Required action: Reproduce exactly the lines from the one containing "F79M among target L122, L125, A126 and L168." through the last line of the records below, both included, and nothing else.

Supplied material:
□ □ □
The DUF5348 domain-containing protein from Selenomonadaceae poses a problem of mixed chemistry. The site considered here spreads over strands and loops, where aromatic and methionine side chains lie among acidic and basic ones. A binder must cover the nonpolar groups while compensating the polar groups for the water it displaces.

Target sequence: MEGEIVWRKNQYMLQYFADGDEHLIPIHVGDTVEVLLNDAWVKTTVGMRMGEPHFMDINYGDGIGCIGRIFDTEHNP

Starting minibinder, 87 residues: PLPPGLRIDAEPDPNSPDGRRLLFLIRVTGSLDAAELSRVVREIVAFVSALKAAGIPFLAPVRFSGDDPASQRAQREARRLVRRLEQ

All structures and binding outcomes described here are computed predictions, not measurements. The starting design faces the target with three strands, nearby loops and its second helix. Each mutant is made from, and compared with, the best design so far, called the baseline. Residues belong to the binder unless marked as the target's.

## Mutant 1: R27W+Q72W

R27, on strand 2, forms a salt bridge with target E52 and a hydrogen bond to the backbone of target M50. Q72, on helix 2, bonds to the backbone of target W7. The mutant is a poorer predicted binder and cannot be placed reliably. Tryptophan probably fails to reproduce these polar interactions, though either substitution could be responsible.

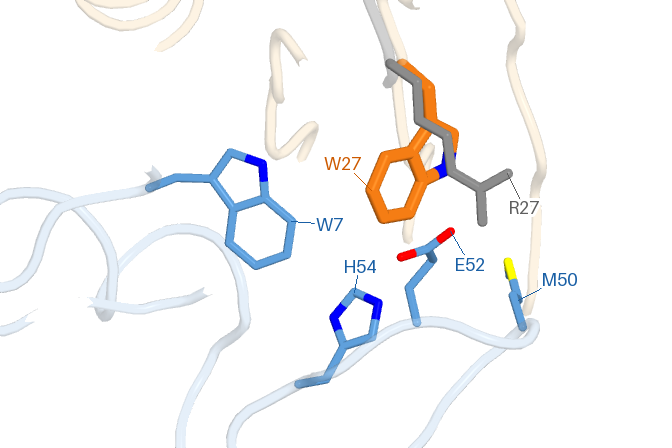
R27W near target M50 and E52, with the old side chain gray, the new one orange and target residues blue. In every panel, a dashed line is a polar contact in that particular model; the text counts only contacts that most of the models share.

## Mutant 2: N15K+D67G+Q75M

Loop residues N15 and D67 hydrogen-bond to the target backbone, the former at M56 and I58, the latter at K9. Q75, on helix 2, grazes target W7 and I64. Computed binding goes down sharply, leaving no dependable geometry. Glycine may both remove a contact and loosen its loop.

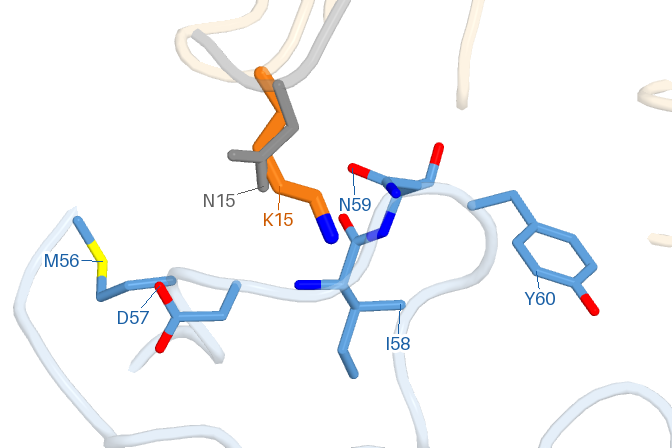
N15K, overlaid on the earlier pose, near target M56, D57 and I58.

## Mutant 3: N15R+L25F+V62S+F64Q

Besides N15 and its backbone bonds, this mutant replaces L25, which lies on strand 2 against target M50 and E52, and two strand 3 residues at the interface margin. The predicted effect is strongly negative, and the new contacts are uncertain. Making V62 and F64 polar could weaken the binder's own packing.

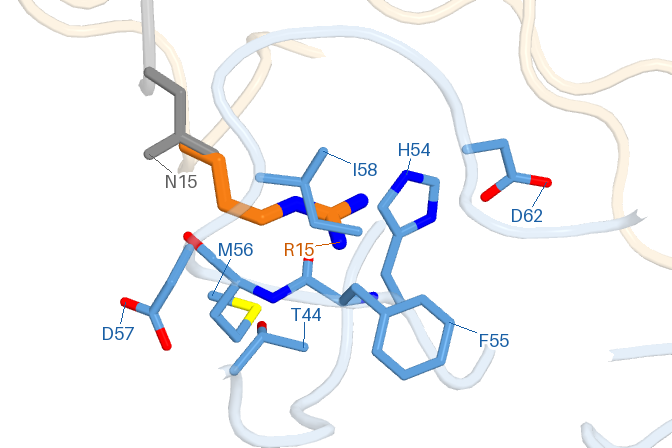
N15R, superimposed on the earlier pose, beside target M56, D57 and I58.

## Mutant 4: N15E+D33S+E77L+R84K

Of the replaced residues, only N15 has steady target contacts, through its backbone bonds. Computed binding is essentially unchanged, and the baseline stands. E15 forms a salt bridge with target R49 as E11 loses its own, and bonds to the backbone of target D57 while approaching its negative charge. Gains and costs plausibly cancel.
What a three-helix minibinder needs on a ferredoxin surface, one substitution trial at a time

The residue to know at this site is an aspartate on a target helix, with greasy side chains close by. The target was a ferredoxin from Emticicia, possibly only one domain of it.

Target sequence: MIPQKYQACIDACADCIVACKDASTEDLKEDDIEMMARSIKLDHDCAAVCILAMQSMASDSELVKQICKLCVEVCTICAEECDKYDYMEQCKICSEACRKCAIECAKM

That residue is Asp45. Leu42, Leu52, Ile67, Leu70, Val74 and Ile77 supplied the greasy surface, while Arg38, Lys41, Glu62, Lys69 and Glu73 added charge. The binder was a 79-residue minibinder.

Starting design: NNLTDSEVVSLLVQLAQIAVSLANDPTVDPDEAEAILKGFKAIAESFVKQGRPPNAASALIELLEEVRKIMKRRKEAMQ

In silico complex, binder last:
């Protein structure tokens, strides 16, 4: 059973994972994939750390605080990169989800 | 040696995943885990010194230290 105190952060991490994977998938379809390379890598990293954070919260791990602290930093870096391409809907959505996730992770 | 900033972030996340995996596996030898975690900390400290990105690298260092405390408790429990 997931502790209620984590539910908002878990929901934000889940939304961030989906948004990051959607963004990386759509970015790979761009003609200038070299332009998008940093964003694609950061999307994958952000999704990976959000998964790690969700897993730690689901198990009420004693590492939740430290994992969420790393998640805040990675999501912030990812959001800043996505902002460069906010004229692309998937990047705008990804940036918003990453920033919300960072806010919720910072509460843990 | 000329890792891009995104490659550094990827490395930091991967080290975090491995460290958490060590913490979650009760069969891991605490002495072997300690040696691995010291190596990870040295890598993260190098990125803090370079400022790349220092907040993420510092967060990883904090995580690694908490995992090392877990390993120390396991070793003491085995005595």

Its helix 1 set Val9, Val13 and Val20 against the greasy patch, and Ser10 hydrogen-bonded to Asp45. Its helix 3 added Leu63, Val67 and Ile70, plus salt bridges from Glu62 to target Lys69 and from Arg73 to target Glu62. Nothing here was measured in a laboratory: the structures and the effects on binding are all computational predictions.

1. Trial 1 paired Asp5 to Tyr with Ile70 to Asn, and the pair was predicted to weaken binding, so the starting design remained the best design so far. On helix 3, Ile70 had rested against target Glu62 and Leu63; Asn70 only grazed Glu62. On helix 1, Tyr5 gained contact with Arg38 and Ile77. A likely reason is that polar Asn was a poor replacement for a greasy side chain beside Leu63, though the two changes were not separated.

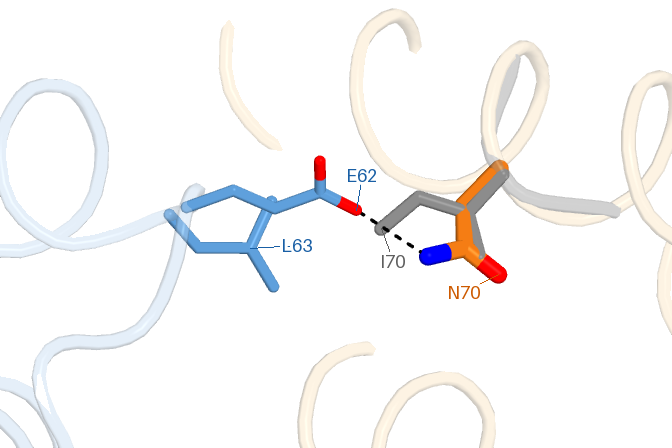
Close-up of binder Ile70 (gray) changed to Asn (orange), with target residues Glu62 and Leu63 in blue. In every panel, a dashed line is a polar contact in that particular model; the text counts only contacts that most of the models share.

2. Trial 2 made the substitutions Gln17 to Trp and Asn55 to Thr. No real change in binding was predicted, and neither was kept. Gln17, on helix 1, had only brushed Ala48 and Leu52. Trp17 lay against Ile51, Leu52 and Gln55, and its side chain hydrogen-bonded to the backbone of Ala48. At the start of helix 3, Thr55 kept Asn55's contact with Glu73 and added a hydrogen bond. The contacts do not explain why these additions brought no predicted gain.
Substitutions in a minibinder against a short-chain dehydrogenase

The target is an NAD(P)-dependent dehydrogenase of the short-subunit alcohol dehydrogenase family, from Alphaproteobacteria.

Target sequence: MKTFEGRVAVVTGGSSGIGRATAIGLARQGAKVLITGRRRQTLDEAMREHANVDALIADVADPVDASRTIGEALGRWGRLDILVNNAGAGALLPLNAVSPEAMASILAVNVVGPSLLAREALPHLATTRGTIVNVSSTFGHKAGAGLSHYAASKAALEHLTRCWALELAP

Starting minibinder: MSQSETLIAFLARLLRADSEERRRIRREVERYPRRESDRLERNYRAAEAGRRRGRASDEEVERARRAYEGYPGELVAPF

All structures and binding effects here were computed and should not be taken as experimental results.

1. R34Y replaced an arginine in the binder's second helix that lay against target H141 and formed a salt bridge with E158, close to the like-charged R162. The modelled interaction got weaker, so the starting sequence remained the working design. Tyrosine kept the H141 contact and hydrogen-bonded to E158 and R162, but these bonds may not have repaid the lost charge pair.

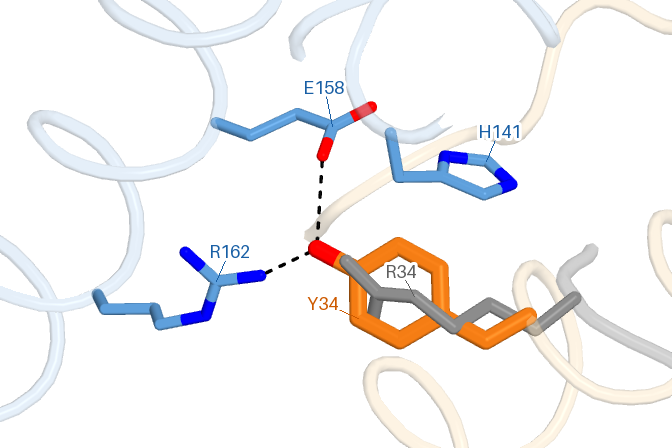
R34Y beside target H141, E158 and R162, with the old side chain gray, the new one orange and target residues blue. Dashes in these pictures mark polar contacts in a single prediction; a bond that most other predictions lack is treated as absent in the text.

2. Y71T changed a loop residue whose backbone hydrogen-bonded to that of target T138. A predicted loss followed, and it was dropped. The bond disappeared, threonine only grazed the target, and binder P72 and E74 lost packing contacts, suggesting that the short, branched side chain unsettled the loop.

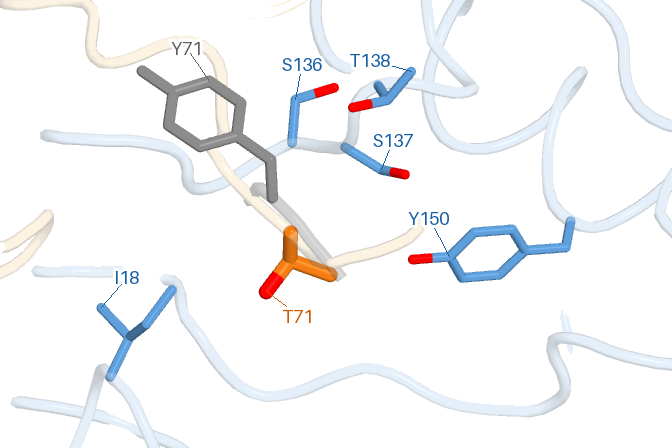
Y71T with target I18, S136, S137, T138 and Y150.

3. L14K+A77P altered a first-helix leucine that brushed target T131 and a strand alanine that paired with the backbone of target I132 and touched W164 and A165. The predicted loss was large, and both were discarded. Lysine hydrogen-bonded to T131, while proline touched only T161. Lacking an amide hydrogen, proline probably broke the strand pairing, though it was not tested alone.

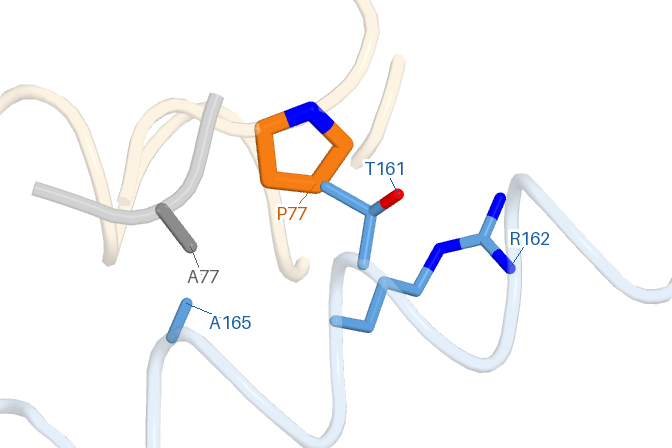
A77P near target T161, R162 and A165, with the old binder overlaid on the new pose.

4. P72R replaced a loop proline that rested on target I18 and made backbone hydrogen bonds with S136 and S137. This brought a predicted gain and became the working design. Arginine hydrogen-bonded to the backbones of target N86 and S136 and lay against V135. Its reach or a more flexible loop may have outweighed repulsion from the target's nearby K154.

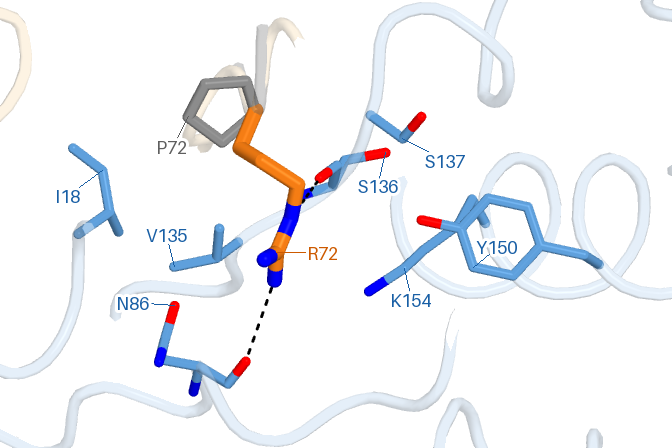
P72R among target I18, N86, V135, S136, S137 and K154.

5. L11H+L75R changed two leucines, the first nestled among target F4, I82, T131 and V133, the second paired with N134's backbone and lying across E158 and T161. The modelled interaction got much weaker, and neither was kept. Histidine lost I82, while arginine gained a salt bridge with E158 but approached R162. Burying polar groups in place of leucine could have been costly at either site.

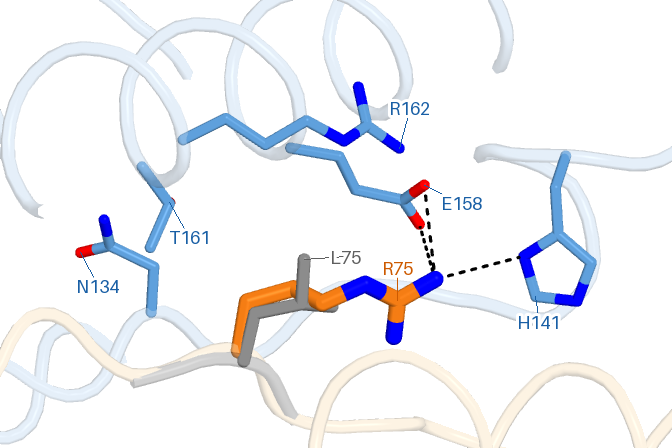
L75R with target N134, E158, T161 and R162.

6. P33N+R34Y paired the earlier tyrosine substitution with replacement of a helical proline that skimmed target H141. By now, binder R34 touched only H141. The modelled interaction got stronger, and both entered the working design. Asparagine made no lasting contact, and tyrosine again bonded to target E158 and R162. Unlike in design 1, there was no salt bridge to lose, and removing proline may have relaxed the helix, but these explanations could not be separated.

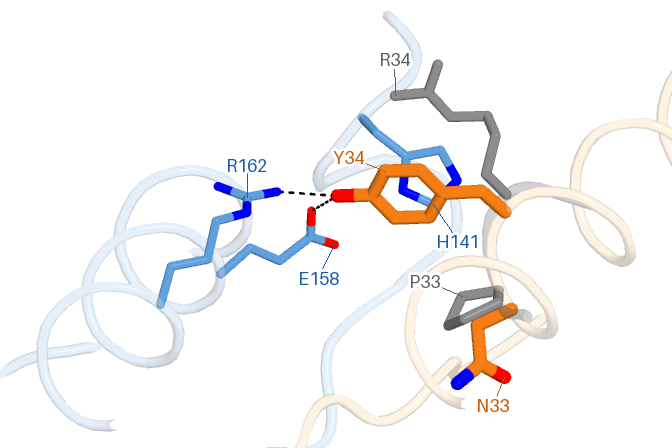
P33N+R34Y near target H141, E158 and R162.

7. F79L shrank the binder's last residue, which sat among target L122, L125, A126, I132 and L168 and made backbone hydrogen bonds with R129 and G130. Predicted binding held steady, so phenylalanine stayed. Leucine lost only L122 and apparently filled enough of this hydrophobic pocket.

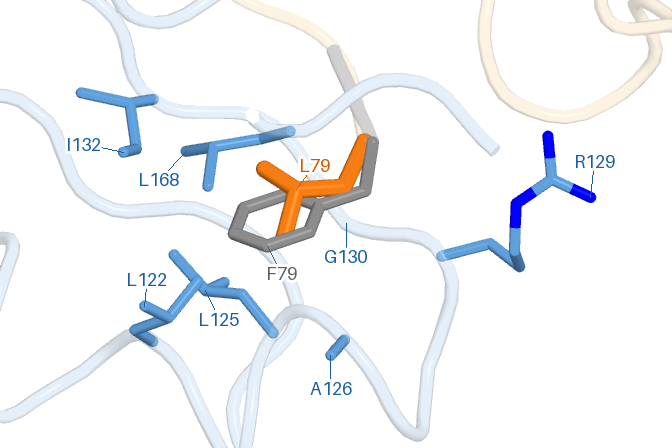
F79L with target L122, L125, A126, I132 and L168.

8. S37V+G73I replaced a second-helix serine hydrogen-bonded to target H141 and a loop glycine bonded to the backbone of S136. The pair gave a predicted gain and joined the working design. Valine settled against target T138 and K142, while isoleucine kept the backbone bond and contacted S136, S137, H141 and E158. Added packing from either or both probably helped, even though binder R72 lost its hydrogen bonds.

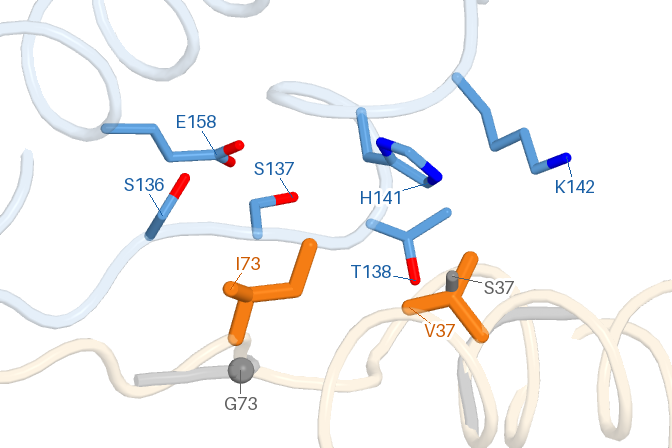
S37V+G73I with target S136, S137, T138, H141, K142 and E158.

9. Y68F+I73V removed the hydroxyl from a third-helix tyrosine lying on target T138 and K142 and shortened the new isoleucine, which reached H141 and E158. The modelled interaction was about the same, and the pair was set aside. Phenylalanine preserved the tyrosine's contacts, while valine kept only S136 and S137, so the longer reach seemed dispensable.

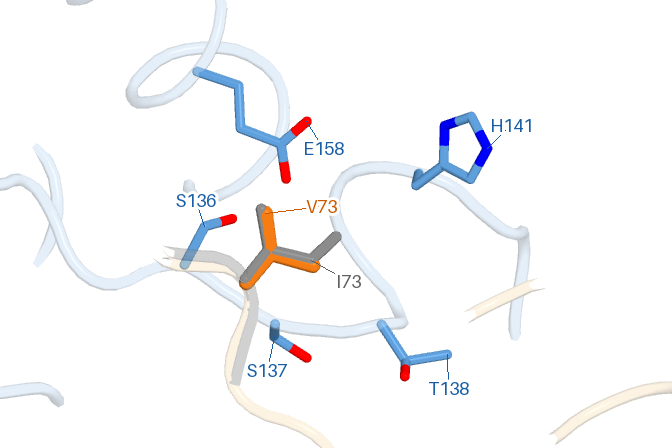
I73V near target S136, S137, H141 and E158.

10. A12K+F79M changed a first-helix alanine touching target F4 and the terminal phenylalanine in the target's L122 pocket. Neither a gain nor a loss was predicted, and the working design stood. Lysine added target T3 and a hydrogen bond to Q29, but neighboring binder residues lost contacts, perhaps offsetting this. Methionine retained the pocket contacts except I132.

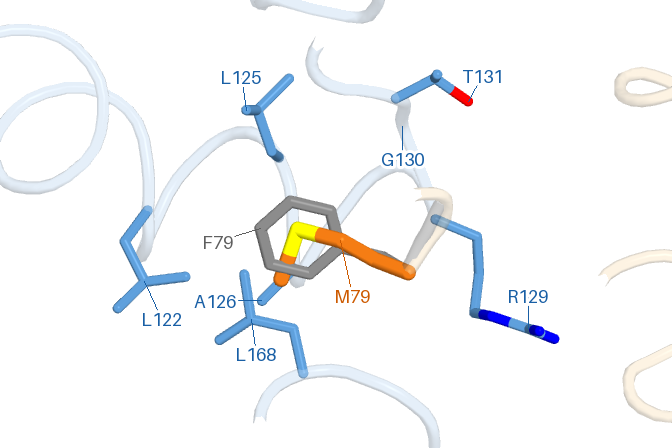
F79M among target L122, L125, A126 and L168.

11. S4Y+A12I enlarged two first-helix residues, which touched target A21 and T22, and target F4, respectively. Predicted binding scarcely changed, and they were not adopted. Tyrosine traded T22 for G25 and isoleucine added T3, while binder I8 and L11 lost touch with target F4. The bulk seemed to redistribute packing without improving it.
□ □ □
Output for this task:
F79M among target L122, L125, A126 and L168.

11. S4Y+A12I enlarged two first-helix residues, which touched target A21 and T22, and target F4, respectively. Predicted binding scarcely changed, and they were not adopted. Tyrosine traded T22 for G25 and isoleucine added T3, while binder I8 and L11 lost touch with target F4. The bulk seemed to redistribute packing without improving it.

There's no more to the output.